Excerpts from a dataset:
▼

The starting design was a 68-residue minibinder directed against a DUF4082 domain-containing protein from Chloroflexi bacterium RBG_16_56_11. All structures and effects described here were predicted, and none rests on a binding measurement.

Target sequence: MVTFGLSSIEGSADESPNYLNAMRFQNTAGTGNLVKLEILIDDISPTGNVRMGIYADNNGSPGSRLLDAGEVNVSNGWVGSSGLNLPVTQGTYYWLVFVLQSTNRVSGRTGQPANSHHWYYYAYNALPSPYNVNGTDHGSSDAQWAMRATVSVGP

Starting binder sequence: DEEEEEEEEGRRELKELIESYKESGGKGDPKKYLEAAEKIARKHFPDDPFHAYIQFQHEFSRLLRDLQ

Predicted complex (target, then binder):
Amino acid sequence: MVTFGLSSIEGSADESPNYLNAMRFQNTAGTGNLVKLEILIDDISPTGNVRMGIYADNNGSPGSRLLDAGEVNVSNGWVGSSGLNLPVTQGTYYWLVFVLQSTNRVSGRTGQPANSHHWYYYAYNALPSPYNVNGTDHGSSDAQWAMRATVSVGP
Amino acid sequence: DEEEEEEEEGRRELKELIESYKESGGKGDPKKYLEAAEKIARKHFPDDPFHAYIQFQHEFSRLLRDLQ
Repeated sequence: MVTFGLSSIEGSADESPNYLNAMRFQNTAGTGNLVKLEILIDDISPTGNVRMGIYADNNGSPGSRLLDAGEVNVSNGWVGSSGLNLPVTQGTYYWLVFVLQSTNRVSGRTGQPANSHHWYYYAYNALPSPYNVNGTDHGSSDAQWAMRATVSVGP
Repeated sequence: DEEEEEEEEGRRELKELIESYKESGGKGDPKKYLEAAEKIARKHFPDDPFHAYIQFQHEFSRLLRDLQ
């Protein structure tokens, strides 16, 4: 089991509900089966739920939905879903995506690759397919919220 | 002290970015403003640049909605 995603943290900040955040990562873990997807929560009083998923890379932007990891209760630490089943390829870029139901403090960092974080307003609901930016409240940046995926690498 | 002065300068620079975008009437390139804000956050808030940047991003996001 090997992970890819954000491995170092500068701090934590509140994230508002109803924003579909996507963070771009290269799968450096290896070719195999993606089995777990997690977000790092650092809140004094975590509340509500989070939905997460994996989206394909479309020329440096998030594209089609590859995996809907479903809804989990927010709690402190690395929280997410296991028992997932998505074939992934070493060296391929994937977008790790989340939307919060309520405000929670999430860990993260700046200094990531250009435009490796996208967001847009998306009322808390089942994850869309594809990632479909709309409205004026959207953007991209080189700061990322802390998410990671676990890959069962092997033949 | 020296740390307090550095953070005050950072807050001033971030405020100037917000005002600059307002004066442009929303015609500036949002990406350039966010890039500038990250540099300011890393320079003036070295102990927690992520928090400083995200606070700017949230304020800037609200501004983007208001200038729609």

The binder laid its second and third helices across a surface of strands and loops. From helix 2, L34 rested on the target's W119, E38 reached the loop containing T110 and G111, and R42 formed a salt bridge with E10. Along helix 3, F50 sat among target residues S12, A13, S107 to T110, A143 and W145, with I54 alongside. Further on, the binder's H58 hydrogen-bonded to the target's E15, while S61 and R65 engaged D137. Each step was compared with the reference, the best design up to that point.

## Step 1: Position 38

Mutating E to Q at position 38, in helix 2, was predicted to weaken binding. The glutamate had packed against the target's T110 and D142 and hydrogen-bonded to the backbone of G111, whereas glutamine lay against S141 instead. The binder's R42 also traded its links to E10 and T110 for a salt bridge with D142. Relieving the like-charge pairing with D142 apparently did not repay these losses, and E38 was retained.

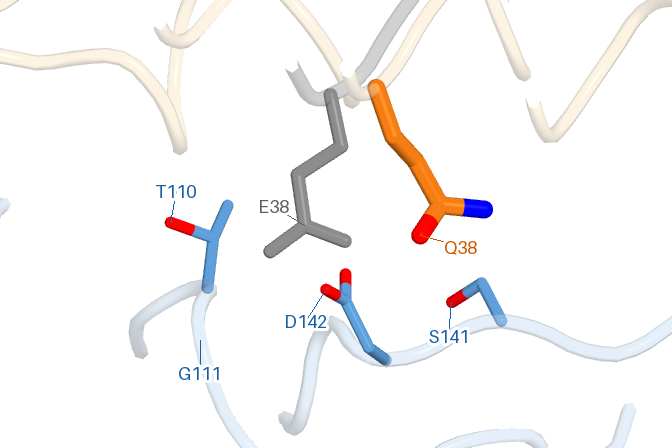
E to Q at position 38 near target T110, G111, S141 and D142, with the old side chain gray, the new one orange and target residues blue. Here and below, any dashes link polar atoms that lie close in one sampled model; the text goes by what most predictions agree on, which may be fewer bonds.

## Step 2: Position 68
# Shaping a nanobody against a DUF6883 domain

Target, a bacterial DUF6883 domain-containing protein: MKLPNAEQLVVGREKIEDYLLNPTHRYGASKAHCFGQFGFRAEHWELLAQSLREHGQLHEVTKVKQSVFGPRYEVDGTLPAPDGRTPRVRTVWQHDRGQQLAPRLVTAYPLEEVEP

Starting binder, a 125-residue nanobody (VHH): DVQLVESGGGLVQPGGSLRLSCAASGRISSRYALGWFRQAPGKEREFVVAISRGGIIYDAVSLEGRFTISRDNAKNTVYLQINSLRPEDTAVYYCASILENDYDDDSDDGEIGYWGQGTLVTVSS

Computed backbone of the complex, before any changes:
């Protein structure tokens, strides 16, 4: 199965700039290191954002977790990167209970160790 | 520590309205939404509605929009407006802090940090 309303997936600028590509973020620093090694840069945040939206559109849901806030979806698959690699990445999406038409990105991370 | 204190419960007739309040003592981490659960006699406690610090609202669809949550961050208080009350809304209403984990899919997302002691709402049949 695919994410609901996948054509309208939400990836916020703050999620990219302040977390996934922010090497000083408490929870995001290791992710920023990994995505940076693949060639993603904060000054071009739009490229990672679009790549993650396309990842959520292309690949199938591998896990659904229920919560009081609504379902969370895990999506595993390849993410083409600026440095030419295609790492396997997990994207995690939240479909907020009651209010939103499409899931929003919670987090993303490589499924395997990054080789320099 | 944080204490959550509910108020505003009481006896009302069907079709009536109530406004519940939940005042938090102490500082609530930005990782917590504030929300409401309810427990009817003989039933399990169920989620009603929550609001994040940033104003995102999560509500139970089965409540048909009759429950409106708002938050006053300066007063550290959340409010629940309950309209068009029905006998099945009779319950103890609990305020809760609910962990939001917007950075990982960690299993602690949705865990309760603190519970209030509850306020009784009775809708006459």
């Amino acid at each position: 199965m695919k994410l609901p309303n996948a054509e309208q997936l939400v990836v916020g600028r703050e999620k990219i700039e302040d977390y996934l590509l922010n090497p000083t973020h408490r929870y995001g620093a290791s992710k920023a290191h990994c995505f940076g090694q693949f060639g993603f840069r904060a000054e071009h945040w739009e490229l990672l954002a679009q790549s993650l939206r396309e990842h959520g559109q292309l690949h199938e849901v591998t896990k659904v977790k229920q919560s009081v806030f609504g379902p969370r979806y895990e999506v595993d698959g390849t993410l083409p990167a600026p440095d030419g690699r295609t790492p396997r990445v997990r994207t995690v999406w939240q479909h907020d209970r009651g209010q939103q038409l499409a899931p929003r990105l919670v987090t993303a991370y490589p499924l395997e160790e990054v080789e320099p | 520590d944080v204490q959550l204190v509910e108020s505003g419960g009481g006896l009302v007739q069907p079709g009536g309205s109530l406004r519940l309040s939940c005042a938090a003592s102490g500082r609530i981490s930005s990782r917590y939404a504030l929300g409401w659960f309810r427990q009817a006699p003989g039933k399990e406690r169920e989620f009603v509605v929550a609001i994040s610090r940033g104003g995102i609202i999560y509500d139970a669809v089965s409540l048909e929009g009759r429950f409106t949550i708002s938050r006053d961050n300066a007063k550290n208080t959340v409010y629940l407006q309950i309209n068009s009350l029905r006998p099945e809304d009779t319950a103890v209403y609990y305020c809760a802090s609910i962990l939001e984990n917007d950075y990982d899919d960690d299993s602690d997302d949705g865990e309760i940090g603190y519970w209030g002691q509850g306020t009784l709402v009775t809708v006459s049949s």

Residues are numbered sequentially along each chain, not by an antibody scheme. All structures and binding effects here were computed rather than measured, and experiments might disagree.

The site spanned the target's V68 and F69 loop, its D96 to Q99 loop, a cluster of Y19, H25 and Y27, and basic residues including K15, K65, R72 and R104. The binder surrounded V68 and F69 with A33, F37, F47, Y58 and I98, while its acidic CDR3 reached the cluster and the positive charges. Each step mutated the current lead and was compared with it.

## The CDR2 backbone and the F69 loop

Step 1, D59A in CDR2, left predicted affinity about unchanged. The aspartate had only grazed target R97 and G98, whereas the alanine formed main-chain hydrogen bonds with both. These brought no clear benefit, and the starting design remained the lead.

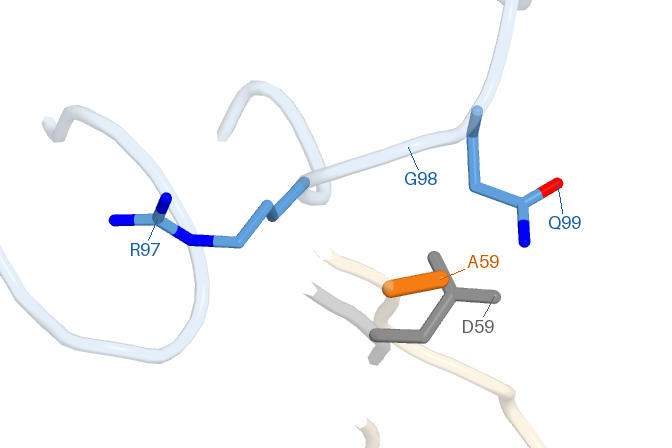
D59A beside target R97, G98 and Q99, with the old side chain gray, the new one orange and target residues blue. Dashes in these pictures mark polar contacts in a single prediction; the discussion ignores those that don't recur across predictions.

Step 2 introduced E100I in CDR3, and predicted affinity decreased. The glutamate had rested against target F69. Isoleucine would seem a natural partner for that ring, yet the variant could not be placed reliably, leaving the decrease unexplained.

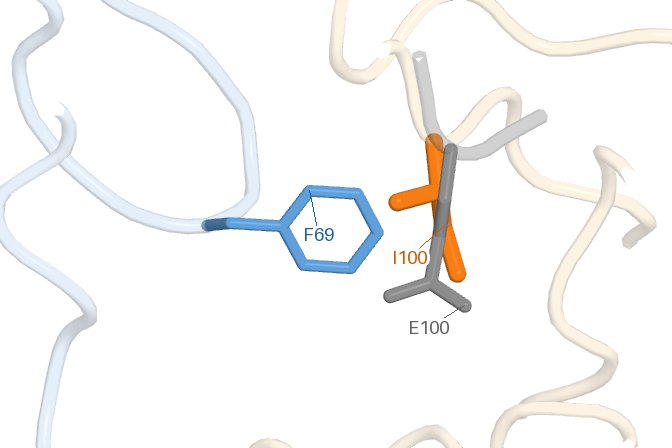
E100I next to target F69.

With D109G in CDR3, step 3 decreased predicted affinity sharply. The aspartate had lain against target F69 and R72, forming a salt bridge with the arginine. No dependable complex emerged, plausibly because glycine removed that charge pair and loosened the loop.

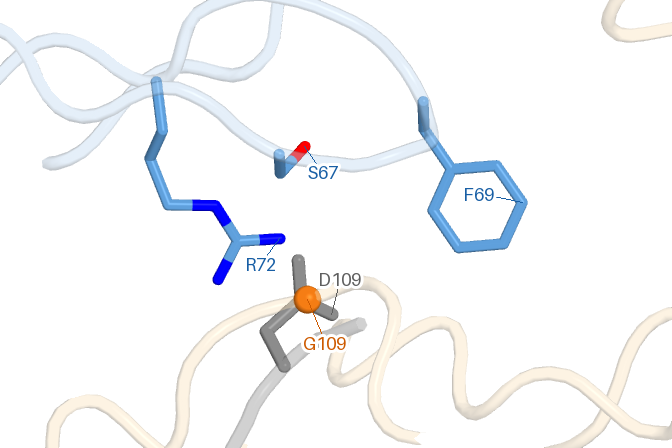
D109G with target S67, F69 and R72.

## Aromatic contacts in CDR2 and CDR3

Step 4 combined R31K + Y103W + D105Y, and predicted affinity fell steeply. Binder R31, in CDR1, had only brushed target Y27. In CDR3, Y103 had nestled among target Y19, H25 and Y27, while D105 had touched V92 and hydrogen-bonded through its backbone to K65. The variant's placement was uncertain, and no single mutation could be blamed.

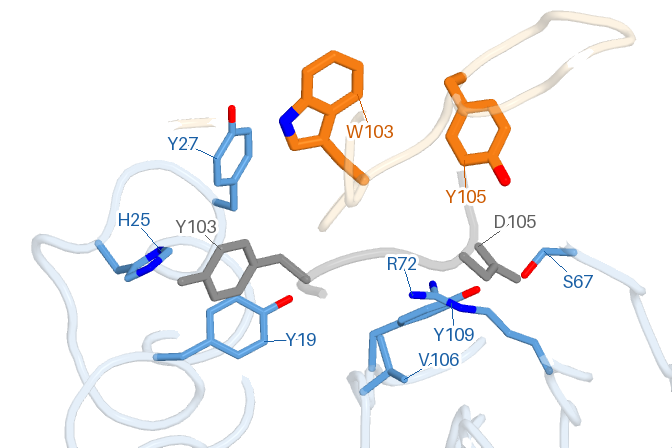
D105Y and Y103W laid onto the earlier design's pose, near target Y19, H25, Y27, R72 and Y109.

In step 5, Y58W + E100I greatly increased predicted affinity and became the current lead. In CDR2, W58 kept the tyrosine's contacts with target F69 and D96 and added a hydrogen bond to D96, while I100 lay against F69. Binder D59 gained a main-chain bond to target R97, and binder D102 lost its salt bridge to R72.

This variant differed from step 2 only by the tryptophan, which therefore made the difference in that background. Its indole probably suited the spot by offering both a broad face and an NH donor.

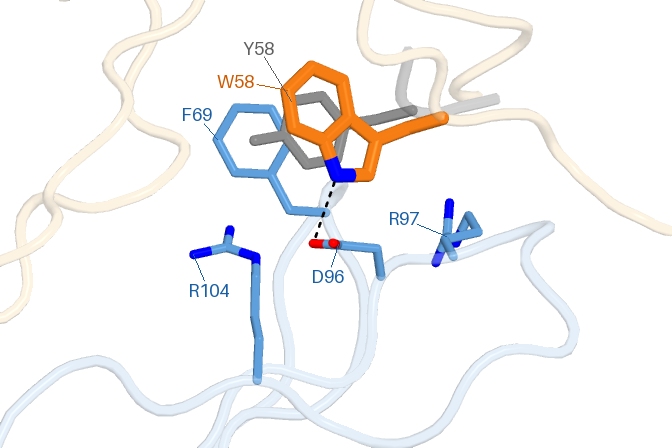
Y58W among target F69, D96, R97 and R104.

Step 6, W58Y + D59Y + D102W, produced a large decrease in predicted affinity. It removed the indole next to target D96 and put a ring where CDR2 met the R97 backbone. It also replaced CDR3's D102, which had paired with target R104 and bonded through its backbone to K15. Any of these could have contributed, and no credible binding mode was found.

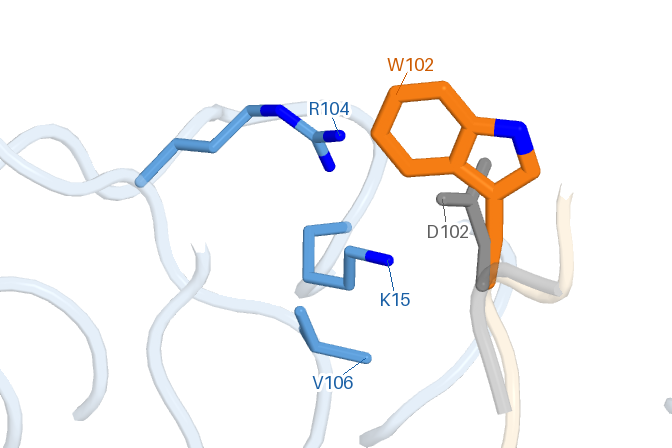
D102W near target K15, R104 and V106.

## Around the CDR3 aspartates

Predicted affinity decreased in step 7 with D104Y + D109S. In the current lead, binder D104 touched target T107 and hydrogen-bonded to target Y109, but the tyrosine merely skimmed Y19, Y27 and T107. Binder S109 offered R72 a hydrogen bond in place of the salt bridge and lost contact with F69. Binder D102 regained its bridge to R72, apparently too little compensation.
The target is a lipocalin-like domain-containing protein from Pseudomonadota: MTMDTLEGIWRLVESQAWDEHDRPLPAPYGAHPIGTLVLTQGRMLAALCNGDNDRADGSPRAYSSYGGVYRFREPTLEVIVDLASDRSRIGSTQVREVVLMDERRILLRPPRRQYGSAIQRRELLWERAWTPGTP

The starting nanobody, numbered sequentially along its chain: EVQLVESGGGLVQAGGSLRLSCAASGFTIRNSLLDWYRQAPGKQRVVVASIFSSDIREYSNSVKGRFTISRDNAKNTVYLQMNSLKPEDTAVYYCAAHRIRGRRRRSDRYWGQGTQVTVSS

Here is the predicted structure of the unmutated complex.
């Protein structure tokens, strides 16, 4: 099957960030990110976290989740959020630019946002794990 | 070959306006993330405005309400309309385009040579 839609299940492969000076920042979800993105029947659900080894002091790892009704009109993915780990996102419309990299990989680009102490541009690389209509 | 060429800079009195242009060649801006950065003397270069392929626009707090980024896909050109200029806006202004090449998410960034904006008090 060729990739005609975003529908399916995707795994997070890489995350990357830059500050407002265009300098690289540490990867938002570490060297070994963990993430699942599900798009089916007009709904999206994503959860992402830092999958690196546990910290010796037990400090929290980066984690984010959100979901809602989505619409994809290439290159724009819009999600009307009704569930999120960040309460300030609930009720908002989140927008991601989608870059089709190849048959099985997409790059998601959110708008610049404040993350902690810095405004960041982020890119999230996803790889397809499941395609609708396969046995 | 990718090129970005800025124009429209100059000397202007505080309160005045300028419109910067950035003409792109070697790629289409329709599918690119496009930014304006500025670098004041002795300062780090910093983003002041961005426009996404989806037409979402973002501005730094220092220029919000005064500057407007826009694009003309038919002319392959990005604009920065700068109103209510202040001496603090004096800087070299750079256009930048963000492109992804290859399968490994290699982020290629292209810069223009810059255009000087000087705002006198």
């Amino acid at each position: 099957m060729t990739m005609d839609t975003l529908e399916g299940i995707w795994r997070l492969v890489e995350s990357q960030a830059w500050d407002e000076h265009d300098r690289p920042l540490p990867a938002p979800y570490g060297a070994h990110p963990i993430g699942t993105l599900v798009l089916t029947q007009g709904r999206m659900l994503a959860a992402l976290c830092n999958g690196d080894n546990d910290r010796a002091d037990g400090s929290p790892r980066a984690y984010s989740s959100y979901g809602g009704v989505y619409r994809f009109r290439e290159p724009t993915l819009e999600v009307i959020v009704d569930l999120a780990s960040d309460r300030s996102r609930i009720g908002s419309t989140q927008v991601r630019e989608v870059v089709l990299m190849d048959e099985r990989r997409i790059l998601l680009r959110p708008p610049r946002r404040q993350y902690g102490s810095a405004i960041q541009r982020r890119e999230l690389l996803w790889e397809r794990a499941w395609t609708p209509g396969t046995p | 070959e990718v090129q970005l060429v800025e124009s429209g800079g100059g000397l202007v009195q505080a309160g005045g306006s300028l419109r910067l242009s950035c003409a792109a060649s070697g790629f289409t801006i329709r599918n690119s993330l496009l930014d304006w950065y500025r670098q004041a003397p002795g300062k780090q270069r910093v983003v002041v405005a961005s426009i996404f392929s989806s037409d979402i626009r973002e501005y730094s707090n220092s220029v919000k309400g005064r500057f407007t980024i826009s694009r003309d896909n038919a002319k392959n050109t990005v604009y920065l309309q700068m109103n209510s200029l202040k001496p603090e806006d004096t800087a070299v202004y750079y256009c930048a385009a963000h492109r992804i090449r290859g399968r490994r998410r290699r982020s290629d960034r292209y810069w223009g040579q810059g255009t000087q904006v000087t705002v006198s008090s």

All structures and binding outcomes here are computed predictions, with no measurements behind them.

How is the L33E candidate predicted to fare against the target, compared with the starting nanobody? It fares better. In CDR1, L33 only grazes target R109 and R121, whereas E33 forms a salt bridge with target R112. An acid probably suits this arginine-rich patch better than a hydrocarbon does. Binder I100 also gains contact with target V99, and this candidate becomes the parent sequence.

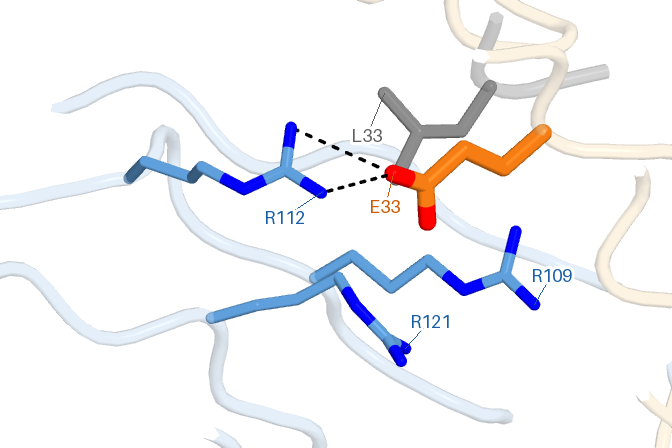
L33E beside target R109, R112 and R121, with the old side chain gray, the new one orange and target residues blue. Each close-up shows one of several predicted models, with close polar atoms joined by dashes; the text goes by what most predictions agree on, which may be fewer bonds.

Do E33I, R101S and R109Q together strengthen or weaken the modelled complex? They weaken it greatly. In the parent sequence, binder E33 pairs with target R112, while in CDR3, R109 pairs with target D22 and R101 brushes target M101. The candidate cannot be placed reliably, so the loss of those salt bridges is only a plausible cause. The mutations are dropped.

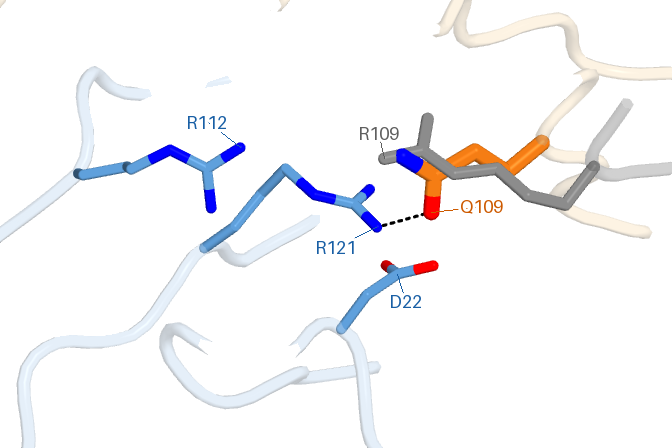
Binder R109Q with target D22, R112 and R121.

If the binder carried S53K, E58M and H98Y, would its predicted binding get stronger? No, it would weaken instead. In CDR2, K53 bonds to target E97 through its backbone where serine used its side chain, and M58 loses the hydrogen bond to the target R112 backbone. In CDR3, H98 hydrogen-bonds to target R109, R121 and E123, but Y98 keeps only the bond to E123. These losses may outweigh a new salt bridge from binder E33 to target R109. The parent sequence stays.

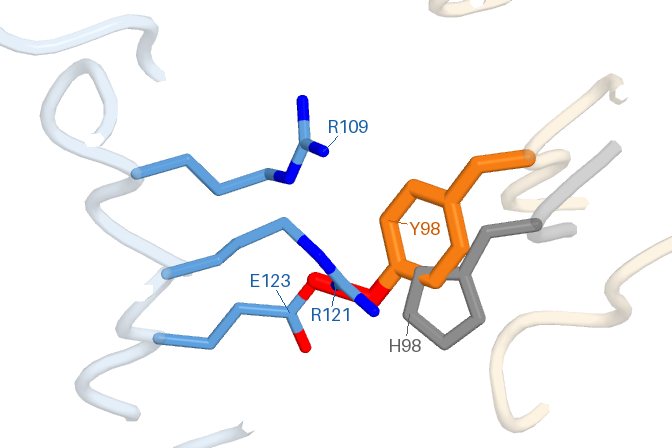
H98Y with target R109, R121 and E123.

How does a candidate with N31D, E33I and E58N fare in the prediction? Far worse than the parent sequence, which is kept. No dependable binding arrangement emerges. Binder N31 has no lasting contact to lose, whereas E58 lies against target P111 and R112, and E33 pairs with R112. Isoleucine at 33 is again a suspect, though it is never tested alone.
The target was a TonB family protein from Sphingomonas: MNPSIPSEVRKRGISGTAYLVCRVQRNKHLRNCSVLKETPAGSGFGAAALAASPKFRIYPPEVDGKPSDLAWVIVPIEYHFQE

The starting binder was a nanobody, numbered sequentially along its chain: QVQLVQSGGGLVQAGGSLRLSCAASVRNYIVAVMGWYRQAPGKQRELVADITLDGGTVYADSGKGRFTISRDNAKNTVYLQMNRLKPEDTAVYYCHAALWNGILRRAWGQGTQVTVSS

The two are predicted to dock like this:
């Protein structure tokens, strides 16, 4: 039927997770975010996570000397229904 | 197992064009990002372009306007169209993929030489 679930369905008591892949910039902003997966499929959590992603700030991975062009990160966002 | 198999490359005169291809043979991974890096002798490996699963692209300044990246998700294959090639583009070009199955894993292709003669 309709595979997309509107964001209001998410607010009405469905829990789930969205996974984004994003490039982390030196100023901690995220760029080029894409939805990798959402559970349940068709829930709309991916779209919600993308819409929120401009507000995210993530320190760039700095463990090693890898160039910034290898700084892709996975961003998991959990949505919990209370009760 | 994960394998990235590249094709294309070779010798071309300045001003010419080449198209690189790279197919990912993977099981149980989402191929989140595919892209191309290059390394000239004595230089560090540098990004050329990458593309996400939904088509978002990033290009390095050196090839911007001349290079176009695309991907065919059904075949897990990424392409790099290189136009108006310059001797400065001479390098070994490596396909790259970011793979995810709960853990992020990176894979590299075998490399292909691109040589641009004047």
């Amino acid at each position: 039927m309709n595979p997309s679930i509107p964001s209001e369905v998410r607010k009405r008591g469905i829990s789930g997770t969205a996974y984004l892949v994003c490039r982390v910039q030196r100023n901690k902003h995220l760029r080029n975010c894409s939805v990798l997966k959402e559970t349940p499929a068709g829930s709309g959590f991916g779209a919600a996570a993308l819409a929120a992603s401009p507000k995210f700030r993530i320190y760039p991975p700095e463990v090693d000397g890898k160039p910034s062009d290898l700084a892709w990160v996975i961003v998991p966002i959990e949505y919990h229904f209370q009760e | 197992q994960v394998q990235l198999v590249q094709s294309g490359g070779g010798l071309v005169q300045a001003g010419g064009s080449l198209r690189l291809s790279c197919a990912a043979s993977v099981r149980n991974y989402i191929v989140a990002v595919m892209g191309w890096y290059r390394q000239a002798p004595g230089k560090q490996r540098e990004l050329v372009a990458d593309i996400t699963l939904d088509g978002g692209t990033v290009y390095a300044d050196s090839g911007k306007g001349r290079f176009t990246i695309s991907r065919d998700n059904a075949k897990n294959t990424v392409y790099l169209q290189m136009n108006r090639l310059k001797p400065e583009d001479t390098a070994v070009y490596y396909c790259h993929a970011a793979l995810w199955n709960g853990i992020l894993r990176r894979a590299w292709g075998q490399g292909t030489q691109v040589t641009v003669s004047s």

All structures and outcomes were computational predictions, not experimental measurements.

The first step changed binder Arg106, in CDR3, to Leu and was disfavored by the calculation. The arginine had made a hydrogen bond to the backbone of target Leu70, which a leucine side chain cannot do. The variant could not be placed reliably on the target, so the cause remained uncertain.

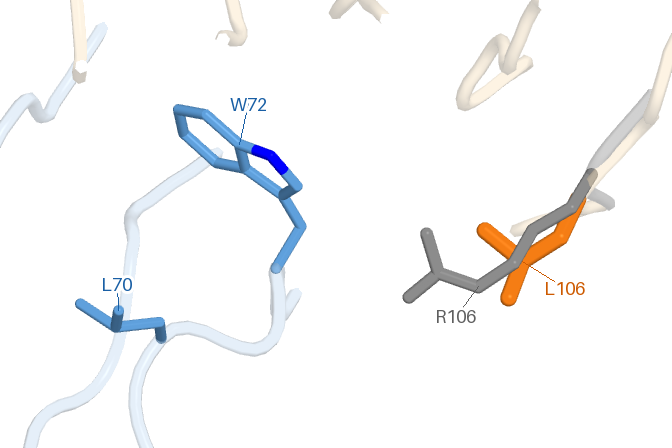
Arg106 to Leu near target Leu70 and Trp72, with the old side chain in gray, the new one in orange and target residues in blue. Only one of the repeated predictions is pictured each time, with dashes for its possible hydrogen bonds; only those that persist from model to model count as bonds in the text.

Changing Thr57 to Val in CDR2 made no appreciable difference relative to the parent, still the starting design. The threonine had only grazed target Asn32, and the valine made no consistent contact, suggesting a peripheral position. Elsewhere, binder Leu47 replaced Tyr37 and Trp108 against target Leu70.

▲

Task instructions
Where does the string "loop" appear in the records above? Show every line that holds it.

Finished exercise
The binder laid its second and third helices across a surface of strands and loops. From helix 2, L34 rested on the target's W119, E38 reached the loop containing T110 and G111, and R42 formed a salt bridge with E10. Along helix 3, F50 sat among target residues S12, A13, S107 to T110, A143 and W145, with I54 alongside. Further on, the binder's H58 hydrogen-bonded to the target's E15, while S61 and R65 engaged D137. Each step was compared with the reference, the best design up to that point.
The site spanned the target's V68 and F69 loop, its D96 to Q99 loop, a cluster of Y19, H25 and Y27, and basic residues including K15, K65, R72 and R104. The binder surrounded V68 and F69 with A33, F37, F47, Y58 and I98, while its acidic CDR3 reached the cluster and the positive charges. Each step mutated the current lead and was compared with it.
## The CDR2 backbone and the F69 loop
With D109G in CDR3, step 3 decreased predicted affinity sharply. The aspartate had lain against target F69 and R72, forming a salt bridge with the arginine. No dependable complex emerged, plausibly because glycine removed that charge pair and loosened the loop.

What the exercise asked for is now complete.